Fig. 8. GC1-GFP in cilia of stably transfected IMCD3 cells

A. Western blot with an anti-GC1 antibody showing a low level of GC1-GFP in a stable line and a much higher level in a transiently transfected culture; GC1 is not present in un-transfected cells. GC1-GFP is at a higher molecular weight because of the in frame fusion of GFP. Lanes are equally loaded at 150 μg protein per lane. B. IC showing that antibodies to GC1 (green) co-localize with acetylated-α tubulin (red) in apical sensory cilia. Merged images are on the right. Bars equal 8 μm. C. GC1 and acetylated-α tubulin co-localization similar to B except at a higher magnification of an especially long sensory cilium.

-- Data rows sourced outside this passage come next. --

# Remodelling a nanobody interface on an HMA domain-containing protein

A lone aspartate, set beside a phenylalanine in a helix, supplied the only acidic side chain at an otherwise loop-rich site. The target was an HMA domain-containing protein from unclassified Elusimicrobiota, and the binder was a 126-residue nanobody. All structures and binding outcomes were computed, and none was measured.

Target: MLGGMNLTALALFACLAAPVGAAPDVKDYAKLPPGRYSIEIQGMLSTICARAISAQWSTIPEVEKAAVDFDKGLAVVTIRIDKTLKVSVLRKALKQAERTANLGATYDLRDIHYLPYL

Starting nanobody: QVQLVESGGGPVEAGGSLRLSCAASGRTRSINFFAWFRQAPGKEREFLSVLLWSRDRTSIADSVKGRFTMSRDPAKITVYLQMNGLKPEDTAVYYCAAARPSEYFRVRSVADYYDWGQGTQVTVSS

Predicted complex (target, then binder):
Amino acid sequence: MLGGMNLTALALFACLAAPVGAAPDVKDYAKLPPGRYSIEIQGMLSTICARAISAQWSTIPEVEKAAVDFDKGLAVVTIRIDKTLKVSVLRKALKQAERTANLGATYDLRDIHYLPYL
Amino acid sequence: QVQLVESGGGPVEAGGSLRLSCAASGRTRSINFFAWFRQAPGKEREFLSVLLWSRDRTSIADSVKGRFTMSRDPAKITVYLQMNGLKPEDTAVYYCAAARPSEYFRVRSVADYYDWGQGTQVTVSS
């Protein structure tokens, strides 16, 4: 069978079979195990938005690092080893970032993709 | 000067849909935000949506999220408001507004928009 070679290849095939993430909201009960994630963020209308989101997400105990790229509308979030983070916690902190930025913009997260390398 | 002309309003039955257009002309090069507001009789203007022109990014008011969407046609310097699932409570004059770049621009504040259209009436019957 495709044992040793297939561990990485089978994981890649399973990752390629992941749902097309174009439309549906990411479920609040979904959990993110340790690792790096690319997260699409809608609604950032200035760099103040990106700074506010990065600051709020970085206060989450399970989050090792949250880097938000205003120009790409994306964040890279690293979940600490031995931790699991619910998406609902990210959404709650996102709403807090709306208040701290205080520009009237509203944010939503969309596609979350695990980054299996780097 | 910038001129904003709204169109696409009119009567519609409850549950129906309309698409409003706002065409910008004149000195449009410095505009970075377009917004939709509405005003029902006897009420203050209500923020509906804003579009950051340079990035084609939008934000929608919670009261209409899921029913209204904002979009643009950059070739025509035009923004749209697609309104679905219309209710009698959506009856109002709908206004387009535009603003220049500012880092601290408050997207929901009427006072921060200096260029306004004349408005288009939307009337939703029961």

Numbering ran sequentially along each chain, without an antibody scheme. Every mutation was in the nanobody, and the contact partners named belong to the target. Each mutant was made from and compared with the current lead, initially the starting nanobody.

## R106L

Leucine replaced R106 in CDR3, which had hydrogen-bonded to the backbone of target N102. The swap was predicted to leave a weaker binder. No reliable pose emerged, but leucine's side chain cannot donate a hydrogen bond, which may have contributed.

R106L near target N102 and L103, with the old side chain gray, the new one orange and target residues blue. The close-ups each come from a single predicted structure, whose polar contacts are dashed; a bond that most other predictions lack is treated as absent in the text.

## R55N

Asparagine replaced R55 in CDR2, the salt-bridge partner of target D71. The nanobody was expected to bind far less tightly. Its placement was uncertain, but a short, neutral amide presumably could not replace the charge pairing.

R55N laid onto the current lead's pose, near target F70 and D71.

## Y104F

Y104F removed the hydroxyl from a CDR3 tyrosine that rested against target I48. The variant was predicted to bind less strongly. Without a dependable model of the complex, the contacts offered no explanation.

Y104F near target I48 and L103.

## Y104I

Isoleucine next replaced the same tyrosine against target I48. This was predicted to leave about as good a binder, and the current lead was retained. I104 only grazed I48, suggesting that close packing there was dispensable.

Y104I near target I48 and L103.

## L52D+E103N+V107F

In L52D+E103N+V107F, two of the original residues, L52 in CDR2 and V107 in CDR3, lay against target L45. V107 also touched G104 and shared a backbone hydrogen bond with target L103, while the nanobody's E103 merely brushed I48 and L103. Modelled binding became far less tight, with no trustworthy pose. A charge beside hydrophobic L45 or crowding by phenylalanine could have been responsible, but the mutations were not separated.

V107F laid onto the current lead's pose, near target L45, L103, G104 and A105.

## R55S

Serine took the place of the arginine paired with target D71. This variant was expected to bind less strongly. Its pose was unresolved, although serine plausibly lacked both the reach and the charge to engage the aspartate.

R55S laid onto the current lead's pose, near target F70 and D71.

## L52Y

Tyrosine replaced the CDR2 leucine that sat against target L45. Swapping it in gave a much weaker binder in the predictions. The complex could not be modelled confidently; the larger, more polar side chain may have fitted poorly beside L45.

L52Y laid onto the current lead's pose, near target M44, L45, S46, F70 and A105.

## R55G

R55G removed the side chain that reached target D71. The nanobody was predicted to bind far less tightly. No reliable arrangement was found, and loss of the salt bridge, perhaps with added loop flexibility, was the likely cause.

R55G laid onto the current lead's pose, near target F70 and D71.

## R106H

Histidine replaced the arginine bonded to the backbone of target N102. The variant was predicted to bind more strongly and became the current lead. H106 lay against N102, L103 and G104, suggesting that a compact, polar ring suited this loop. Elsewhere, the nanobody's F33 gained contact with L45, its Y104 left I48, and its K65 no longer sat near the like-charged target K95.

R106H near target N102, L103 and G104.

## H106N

Bars equal 4 μm. Single label IC with an anti-GFP antibody and counterstaining with Hoechst (not shown) indicates that most cells make cilia containing GC1-GFP.

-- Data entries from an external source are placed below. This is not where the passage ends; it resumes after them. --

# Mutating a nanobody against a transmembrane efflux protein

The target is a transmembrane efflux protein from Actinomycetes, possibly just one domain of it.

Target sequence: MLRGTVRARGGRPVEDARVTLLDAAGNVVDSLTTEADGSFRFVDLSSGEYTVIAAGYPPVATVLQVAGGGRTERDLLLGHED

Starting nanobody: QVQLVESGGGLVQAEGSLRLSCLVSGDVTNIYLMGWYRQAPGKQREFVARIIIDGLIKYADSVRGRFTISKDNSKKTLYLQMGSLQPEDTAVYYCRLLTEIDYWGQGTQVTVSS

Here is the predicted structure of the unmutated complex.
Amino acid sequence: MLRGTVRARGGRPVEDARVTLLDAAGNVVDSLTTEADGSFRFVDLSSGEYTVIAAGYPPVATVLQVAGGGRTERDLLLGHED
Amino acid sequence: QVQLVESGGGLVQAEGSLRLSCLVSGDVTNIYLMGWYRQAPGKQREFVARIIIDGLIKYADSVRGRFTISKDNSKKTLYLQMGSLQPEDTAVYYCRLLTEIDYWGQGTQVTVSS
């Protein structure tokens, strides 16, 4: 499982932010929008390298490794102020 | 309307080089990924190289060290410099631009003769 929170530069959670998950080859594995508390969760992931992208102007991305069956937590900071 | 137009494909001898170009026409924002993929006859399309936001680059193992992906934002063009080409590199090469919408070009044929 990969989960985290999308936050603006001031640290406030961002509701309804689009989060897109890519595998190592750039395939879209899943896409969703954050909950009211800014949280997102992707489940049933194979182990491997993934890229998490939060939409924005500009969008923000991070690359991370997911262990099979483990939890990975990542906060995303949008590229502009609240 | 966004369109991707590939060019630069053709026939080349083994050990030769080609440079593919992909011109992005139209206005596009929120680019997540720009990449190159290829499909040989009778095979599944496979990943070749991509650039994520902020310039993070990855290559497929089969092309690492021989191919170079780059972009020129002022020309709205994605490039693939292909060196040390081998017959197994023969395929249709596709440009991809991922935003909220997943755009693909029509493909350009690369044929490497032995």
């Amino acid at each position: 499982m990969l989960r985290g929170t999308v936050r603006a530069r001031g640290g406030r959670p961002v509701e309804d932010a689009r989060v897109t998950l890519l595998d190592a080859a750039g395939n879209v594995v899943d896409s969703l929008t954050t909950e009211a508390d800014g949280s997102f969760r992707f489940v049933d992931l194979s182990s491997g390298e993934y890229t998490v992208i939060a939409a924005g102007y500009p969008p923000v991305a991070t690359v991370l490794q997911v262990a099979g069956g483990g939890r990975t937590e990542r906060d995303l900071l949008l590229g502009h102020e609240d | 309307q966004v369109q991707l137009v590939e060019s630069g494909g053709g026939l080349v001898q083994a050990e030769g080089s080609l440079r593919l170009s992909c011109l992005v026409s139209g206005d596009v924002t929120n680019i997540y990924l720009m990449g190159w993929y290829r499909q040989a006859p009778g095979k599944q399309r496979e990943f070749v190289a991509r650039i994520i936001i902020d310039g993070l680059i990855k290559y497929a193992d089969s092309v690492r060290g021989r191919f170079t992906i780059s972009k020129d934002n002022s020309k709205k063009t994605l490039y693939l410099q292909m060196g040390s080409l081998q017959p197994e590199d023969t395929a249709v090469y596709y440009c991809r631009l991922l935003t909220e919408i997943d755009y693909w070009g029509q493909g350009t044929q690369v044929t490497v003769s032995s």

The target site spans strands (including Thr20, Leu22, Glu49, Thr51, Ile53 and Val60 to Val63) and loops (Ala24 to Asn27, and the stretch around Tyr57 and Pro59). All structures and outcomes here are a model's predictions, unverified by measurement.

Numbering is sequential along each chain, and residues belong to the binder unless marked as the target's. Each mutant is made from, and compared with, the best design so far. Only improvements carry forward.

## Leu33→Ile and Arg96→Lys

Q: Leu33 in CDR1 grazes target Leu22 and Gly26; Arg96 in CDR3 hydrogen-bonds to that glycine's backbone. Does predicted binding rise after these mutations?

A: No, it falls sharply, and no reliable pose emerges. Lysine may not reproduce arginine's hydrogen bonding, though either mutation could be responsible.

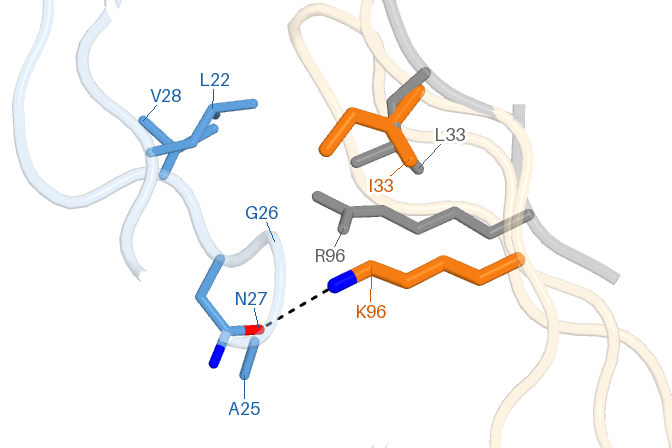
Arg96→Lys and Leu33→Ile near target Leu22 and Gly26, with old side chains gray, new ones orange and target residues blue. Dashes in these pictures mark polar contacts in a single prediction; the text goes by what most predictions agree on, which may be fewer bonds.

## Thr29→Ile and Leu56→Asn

Fig. 9. MRJ Knockdown reduces GC1-GFP in sensory cilia

A. Western blot of lysates from three IMCD3 cultures all expressing GC1-GFP; shRNA control (Con Vec), shRNA knockdown vector (MRJ Vec) on right compared to control (Con Vec, left) or No Vec (middle). Blotting antibodies are on left. B. IMCD3 cells were stably co-transfected with the GC1-GFP plasmid and the MRJ shRNA negative control plasmid. GC1-GFP (green) co-localizes with cilia labeled with anti-acetylated-α tubulin (red); merged images are on right. Bars= 8 μm. C. IMCD3 cells as in B except that they were co-transfected with the expermental MRJ shRNA (M1); this was the same transfection illustrated on right in A. Real-time RT-PCR of MRJ mRNA showed that MRJ mRNA was reduced 70% in the experimental group compared to the control (not shown). In the knockdown group very little GC1-GFP is detected in cilia; it is expressed as seen in the positive diffuse staining in B (left and right) and in the western blot in A. Bars= 8 μm. D. Higher power images showing GC1-GFP (green) and acetytylated-α tubulin (red) in controls (Con on left) and shRNA treated cultures (right). Bars = 4 μm.

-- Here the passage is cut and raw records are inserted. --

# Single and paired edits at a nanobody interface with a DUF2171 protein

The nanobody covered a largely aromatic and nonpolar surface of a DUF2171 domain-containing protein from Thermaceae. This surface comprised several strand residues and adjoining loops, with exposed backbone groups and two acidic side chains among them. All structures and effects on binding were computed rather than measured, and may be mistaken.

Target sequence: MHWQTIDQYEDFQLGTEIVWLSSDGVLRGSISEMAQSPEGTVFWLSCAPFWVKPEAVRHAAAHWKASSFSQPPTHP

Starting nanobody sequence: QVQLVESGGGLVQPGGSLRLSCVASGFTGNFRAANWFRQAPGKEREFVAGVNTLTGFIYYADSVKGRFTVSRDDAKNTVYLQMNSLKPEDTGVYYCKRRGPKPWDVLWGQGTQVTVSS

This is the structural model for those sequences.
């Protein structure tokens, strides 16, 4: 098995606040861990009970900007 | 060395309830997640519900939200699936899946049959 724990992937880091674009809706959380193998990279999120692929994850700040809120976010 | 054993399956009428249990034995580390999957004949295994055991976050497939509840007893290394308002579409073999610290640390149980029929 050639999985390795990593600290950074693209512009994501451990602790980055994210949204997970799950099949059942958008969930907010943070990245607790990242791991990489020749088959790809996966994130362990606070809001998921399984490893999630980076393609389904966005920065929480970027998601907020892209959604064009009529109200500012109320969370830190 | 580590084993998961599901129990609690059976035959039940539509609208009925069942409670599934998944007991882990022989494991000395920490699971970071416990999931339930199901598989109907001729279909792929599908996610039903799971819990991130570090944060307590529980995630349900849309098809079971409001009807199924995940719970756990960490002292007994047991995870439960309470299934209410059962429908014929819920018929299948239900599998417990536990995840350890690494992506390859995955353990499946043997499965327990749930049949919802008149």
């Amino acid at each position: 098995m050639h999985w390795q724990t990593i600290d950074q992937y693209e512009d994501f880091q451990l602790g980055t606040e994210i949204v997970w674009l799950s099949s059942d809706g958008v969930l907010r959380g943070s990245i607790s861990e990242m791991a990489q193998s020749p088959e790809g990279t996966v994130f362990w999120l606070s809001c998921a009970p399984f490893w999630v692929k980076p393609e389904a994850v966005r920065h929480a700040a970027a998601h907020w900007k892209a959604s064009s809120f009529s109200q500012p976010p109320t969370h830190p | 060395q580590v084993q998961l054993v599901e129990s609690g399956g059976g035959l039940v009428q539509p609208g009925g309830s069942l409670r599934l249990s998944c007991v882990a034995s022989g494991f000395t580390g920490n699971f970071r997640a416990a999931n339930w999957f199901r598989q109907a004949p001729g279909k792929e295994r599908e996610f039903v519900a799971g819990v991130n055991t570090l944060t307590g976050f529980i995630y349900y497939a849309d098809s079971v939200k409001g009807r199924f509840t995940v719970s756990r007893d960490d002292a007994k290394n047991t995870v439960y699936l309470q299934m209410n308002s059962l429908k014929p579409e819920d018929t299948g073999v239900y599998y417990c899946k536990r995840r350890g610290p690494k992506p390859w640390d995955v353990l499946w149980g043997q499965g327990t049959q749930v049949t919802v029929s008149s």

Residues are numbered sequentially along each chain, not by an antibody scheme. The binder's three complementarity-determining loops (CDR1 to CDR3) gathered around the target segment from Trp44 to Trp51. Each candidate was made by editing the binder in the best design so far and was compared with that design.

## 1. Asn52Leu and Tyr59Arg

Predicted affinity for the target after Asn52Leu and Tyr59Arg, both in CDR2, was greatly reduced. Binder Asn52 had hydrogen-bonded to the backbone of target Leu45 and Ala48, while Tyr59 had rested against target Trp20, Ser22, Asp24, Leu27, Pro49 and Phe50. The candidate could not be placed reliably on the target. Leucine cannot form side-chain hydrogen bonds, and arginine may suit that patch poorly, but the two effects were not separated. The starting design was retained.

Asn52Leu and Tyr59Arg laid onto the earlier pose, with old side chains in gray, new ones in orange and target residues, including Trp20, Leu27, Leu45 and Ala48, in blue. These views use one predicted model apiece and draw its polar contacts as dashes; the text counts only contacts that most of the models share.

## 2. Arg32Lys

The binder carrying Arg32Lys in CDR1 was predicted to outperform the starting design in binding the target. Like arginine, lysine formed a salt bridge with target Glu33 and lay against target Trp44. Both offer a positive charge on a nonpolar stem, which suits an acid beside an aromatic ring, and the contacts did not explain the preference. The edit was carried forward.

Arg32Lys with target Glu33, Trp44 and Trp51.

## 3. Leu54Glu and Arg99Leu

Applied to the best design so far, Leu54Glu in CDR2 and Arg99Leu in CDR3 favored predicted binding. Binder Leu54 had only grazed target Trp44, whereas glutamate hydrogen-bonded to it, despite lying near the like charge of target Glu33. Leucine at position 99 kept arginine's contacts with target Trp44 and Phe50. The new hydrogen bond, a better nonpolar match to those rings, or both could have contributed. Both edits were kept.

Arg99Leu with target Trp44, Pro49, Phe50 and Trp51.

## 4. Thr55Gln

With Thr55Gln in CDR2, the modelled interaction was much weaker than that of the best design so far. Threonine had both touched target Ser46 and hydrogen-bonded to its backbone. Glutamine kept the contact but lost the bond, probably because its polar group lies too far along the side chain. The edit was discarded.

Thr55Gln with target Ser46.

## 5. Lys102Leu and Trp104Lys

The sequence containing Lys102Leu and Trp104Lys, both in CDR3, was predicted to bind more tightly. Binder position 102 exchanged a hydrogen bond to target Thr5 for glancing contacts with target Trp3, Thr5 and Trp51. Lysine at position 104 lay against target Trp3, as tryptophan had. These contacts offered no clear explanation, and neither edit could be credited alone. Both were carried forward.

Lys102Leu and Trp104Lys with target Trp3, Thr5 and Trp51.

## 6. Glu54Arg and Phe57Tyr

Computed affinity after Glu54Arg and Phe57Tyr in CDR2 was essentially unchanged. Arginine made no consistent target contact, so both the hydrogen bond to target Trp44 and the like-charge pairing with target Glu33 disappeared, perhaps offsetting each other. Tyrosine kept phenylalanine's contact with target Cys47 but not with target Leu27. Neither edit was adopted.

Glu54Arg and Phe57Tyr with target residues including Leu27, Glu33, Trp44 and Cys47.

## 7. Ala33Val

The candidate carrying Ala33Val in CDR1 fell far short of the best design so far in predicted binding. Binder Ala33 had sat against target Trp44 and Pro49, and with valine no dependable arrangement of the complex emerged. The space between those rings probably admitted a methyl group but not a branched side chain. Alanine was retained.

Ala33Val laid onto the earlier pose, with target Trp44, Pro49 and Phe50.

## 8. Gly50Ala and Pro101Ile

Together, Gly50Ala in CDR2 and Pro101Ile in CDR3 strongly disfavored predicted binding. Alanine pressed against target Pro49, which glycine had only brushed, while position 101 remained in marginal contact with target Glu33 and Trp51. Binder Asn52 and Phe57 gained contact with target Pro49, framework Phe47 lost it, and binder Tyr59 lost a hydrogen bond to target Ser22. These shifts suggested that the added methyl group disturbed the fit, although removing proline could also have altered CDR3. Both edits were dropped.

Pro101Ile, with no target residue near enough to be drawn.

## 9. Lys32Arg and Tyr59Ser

Fig. 10. Conceptual models for the role of MRJ/HSC70 in binding of GC1 to the IFT particle

The two models are functionally equivalent, but differ in that HSC70 is constitutively present on the IFT particle and also interacts with GC1 in A. In B MRJ recruits HSP70 to the IFT particle. Although we have not studied direct HSC70 or GC1 binding, the fact that HSC70 co-IPs with IFT proteins under all conditions used in this study favors model A. Although both GC1 and RHO are present in IFT cargo complexes, the models include GC1 only because we have demonstrated direct binding between the GC1 and MRJ. The fact that RHO was not present in GST-bMRJ assays that readily identified GC1 suggests that the mode of interaction of RHO with the IFT complex is independent of MRJ.